--- Entries shown ---

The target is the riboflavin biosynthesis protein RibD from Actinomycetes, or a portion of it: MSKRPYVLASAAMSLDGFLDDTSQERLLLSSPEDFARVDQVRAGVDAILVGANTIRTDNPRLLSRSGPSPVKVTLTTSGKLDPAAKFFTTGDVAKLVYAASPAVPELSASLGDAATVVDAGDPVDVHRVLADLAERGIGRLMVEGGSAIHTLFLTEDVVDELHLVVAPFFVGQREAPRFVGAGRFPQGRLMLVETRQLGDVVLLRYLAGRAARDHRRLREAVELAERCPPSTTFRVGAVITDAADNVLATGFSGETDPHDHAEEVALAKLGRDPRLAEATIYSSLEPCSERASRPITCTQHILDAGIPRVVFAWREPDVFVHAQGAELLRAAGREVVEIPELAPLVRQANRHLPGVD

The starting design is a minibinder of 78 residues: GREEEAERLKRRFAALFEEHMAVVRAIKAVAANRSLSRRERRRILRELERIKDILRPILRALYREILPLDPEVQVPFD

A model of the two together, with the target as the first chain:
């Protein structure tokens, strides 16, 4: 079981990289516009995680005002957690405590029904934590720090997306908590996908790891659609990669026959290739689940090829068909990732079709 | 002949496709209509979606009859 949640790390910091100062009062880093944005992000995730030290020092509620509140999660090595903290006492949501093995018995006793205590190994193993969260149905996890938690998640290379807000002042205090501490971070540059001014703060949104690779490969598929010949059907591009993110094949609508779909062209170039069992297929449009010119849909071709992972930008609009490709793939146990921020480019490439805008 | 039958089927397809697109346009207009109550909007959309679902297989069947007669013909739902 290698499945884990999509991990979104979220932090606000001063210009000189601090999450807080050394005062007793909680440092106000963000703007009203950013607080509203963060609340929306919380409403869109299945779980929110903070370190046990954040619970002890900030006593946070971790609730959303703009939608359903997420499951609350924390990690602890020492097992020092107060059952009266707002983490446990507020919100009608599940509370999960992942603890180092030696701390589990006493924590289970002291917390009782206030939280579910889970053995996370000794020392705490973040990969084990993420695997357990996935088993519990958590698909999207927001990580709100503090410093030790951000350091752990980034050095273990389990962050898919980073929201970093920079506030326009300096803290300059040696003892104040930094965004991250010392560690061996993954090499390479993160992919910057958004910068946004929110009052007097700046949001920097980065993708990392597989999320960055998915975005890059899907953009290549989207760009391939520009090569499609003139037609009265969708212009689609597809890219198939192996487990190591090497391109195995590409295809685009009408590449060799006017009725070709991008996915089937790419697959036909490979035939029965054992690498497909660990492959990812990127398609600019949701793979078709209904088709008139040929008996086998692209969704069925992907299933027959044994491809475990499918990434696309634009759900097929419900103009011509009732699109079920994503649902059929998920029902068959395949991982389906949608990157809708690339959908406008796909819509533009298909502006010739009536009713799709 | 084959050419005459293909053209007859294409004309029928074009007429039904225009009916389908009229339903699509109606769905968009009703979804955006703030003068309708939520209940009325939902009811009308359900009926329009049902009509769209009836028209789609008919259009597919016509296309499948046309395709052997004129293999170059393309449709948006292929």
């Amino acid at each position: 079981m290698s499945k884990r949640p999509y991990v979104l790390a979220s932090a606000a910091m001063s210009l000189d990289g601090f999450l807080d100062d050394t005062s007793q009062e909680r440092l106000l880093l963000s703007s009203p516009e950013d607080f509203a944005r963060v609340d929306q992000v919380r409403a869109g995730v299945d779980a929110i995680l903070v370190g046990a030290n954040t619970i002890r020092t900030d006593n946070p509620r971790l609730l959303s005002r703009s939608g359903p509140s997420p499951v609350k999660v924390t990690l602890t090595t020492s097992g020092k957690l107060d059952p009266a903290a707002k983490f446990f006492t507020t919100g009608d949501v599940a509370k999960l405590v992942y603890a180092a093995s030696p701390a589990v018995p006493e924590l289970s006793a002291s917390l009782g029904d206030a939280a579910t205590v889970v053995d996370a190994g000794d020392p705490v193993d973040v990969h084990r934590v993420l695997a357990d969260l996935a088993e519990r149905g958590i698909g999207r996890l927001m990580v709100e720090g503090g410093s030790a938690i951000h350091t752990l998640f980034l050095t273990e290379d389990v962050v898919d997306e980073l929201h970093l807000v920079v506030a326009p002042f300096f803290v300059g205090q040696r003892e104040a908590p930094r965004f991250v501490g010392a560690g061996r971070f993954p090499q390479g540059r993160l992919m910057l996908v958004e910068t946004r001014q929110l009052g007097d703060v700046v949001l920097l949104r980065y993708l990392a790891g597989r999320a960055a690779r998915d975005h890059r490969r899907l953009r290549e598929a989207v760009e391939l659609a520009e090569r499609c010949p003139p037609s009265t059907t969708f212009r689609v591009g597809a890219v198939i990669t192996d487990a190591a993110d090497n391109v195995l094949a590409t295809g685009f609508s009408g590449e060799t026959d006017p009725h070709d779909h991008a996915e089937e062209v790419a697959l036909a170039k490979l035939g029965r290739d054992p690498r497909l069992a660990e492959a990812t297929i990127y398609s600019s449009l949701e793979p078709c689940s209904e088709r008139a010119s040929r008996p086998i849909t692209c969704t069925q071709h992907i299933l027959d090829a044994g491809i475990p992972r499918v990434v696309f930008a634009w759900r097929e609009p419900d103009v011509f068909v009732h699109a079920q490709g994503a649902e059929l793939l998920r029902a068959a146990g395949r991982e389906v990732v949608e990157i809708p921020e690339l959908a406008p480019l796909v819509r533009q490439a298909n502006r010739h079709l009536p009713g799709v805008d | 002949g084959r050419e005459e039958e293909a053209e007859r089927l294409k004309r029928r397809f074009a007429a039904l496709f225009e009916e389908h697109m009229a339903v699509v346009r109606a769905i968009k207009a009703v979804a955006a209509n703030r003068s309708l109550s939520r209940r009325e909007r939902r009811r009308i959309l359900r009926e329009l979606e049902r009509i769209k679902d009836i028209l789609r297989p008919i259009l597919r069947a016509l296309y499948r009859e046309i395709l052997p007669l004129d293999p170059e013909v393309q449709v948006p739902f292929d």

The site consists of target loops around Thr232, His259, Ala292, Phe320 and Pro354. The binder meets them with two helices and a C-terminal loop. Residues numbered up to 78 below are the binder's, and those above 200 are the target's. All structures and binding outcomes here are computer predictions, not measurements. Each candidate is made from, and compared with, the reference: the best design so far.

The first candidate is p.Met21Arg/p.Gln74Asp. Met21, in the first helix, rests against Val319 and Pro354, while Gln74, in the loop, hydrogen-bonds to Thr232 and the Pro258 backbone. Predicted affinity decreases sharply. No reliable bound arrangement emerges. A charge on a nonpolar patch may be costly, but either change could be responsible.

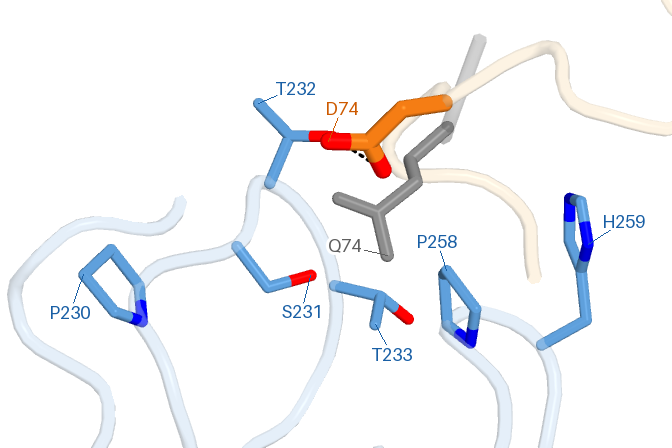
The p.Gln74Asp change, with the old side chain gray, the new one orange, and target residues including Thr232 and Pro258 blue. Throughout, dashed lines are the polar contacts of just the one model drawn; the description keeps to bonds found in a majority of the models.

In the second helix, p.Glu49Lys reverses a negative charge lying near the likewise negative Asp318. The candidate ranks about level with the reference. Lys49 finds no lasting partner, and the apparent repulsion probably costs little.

---

| Assignment |
Copy each line above containing the string "bonds".

| Solution to this exercise |
The first candidate is p.Met21Arg/p.Gln74Asp. Met21, in the first helix, rests against Val319 and Pro354, while Gln74, in the loop, hydrogen-bonds to Thr232 and the Pro258 backbone. Predicted affinity decreases sharply. No reliable bound arrangement emerges. A charge on a nonpolar patch may be costly, but either change could be responsible.
The p.Gln74Asp change, with the old side chain gray, the new one orange, and target residues including Thr232 and Pro258 blue. Throughout, dashed lines are the polar contacts of just the one model drawn; the description keeps to bonds found in a majority of the models.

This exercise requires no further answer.